Page volante

Tu habites où, toi ?

J’avais avant, la furieuse envie de répondre, de clamer enthousiaste, mon village, mon département, ma région de naissance, son soleil radieux, la méditerranée si proche et les cigales assourdissantes. C’était bon de lire l’envie dans les yeux d’un Parisien ou de n’importe quel quidam pâle de peau venant du nord de la France ou du Massif central. Même si la montagne comme les plats pays ont leur charme.
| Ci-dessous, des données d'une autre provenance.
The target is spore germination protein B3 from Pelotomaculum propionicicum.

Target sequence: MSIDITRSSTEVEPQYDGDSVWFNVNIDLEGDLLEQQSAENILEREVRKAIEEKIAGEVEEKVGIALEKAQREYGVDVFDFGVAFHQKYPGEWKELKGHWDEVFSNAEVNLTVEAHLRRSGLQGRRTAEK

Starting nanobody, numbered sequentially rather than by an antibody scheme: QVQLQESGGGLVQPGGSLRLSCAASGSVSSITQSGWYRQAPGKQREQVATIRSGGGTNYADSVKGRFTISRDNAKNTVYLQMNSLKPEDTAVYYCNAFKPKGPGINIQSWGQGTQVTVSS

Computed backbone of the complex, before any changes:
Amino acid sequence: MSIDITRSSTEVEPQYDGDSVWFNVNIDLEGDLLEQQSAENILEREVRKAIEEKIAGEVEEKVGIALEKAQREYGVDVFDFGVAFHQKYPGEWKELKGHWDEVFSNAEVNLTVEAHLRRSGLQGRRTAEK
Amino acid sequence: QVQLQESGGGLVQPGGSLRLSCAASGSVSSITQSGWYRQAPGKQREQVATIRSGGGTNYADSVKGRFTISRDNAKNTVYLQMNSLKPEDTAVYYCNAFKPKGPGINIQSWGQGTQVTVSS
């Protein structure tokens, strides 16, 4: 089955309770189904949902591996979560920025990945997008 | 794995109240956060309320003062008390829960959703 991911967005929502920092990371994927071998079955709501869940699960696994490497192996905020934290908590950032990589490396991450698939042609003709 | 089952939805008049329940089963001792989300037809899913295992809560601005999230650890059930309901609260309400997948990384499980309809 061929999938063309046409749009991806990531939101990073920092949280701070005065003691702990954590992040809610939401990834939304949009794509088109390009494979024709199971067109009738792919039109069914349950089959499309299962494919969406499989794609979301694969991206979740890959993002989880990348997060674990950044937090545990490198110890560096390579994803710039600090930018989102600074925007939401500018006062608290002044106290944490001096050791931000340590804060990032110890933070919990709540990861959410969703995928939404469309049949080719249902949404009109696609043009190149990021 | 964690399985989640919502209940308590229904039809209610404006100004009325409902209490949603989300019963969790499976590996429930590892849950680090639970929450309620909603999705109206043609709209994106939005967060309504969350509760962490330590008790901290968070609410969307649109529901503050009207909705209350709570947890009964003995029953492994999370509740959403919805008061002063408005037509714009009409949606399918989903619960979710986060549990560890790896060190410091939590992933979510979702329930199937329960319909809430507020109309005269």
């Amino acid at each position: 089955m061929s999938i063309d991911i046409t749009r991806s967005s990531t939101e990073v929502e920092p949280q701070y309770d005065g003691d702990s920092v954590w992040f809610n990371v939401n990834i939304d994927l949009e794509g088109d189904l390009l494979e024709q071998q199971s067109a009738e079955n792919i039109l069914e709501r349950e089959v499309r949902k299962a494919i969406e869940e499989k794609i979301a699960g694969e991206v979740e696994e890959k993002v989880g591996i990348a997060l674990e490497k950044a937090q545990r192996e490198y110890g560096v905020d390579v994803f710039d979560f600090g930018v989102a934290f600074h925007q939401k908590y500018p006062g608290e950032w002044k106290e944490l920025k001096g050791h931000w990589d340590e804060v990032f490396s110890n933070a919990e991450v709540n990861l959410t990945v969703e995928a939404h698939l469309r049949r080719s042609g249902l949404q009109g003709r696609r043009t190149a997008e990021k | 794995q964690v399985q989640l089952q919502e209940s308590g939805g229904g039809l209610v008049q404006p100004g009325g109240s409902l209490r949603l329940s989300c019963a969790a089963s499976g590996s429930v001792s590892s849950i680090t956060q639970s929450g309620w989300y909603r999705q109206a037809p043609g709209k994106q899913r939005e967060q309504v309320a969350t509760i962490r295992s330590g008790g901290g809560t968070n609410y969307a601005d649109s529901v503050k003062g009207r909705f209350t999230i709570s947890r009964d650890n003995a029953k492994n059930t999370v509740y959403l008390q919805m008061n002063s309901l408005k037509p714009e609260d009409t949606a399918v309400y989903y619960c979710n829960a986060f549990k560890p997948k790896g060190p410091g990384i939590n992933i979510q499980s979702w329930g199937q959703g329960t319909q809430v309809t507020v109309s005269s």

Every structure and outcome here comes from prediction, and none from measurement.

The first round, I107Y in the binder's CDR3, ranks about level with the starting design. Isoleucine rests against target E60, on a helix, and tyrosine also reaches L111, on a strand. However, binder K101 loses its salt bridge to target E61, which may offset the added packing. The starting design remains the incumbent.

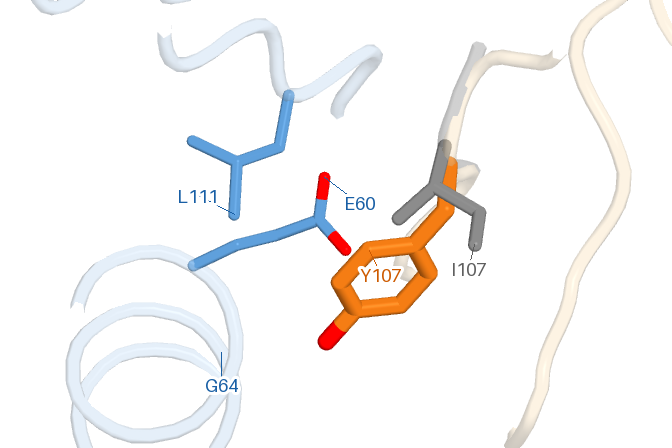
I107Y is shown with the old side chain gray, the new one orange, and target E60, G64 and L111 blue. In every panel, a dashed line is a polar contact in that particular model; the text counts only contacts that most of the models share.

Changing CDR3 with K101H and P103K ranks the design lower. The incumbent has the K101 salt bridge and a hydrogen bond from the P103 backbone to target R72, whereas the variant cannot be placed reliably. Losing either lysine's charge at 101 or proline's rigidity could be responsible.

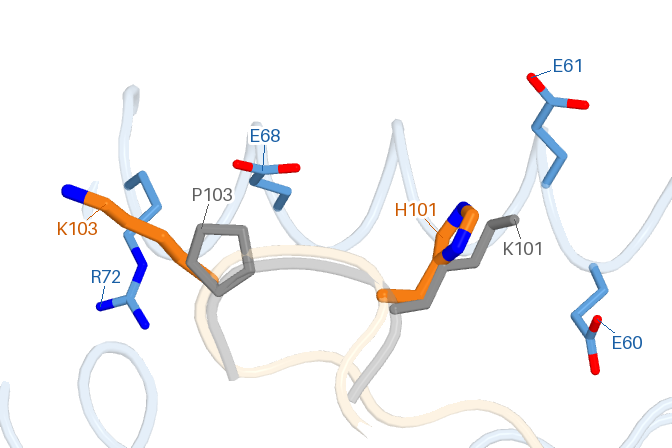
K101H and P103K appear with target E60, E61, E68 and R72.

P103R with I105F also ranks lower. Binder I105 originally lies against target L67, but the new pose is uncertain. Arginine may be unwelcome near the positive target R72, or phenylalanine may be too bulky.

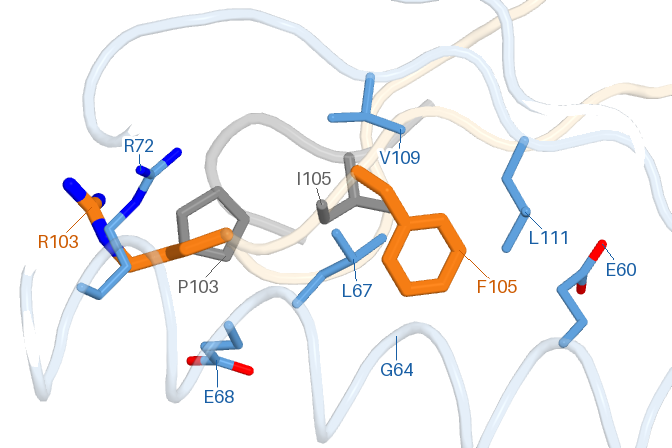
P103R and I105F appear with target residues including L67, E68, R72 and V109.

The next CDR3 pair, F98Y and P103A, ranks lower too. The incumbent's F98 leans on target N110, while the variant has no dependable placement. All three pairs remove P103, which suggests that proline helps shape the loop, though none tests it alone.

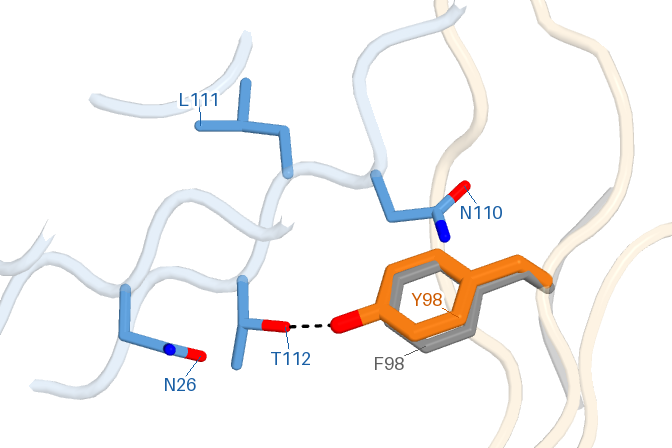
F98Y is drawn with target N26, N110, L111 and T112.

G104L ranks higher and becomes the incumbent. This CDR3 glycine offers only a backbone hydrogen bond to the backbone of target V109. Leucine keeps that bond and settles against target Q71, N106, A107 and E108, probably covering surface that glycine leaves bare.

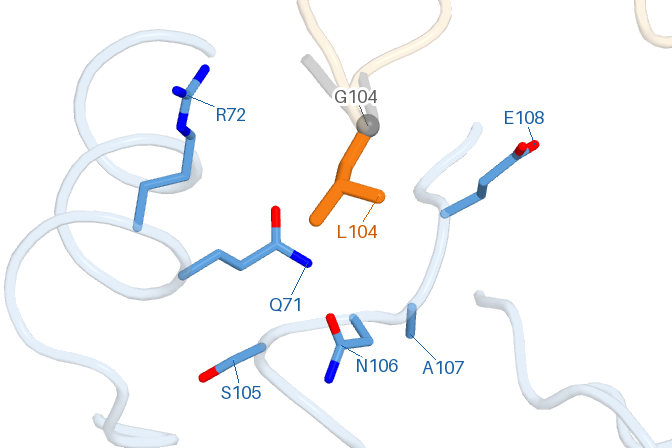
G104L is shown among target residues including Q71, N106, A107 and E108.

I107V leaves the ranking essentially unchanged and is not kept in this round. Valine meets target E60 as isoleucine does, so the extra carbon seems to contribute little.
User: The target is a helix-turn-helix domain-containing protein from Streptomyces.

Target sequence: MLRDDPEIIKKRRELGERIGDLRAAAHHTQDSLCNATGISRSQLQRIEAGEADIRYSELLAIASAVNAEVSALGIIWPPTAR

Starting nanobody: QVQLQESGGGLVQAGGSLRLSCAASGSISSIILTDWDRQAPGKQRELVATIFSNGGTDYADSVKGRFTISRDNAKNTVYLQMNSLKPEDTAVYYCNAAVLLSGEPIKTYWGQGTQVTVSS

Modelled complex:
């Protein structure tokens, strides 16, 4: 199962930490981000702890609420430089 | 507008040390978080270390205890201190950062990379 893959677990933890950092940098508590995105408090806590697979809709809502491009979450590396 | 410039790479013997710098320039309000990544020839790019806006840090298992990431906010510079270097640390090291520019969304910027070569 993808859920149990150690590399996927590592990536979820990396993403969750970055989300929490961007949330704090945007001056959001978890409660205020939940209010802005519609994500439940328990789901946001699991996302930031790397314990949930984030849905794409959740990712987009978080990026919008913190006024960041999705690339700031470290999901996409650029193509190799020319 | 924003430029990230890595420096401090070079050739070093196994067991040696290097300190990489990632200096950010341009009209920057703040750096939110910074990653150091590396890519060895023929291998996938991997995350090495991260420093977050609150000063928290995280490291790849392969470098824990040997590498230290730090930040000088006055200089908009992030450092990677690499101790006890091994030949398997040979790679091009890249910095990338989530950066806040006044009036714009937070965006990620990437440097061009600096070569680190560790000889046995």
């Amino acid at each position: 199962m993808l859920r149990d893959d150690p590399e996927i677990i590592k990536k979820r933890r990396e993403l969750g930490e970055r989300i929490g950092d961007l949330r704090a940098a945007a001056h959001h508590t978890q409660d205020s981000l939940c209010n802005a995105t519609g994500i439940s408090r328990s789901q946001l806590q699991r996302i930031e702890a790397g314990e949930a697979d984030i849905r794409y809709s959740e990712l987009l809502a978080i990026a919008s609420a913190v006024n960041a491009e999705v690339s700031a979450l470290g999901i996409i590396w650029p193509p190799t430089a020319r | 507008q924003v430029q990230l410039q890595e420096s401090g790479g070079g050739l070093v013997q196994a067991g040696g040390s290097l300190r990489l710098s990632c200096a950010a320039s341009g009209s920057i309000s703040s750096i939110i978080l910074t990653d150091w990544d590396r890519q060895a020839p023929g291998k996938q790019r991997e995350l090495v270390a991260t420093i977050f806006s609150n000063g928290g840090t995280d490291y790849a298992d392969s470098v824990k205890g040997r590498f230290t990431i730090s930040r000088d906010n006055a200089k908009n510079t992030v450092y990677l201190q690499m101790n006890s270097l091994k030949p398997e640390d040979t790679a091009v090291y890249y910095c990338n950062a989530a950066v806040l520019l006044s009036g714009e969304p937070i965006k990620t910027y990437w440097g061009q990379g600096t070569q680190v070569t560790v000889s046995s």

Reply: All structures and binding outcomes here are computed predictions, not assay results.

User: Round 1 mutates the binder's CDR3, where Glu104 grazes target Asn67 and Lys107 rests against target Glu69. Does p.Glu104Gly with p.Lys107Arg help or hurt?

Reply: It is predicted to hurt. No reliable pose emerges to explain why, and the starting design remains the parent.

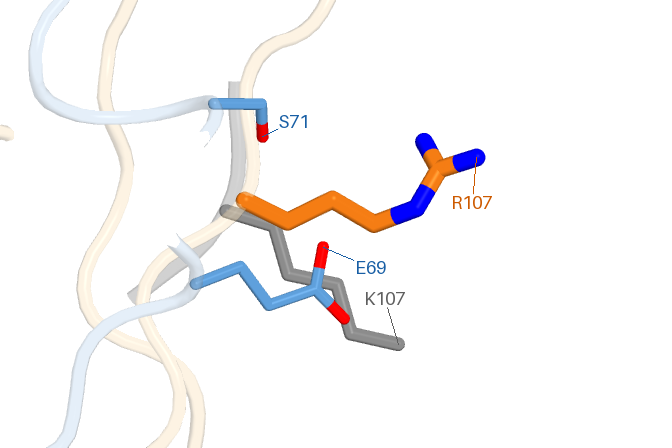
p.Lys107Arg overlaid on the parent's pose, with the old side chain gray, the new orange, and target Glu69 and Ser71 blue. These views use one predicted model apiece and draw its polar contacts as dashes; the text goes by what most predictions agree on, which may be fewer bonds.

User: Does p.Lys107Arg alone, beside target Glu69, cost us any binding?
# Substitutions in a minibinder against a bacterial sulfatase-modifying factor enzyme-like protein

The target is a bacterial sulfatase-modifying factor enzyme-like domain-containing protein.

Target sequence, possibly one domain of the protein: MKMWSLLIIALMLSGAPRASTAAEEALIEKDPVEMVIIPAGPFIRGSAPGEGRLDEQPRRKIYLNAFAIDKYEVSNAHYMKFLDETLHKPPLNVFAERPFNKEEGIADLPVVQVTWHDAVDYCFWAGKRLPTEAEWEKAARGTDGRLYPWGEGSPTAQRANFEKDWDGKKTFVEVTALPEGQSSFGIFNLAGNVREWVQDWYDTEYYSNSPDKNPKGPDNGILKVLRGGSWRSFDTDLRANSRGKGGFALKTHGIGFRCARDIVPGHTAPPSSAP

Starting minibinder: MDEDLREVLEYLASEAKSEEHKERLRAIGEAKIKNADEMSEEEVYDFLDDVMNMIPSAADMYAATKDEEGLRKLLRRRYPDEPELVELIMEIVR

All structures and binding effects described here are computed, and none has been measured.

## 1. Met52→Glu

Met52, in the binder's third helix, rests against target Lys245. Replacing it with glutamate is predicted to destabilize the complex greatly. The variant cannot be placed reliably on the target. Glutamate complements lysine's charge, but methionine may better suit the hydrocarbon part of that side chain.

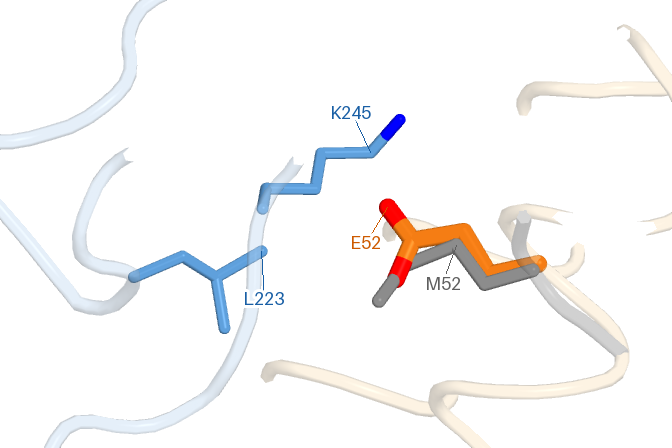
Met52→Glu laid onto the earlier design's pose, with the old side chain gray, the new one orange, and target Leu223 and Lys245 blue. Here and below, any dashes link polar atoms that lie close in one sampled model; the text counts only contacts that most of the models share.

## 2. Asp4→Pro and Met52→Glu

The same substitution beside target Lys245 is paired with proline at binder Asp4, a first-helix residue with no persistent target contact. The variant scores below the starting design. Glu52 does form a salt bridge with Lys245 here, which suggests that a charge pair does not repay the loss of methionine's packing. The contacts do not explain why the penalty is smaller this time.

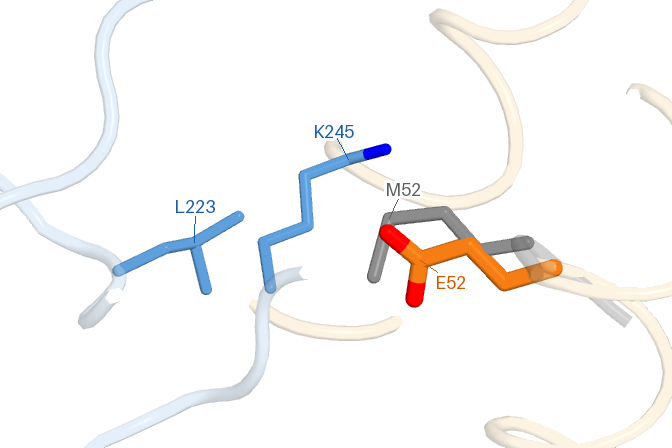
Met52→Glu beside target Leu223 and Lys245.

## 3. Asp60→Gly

Ne serait-ce que celui de l’humilité et de la bienveillance…

Pourtant internationaliste, quand je parlais de mon « pais » de naissance, je m’adonnais, puéril, au chauvinisme du terroir.

Oui, mais ça, c’était avant que nos cieux si bleus deviennent Marine, et le soleil radieux, de plomb.

C’était avant que les sourires de mes semblables du midi deviennent méprisants envers tout ce qui est étranger, pire à tout ce qui est épiderme plus foncé que le leur.

C’était avant que le pastis n’inspire qu’éructations xénophobes dans les bistros des bourgs de la périphérie de Nîmes.

Que la “bouvine” ne devienne qu’une culture identitaire réservée aux mâles chrétiens.

C’était avant que l’haleine fraîche, thyms ou lavande, de mes semblables n’empeste la haine du pauvre, la merde raciste et homophobe.

C’était avant que les caméras de vidéosurveillance ne fleurissent sur les places et que certains de mes semblables ne s’investissent dans le flicage de leurs propres voisins.

C’était avant que mon village n’élise pour la deuxième fois un député d’extrême droite. Un député, travail, famille, patrie, police et son parfum dégueulasse testostéroné qui va avec, d’autorité et de patriarcat mêlé.

C’était avant que la peste guerrière nationaliste pollue mon beau Pais du Midi. Avant que mon département ne se couvre d’une tenue de camouflage vert-de-gris pour paraître au palais Bourbon.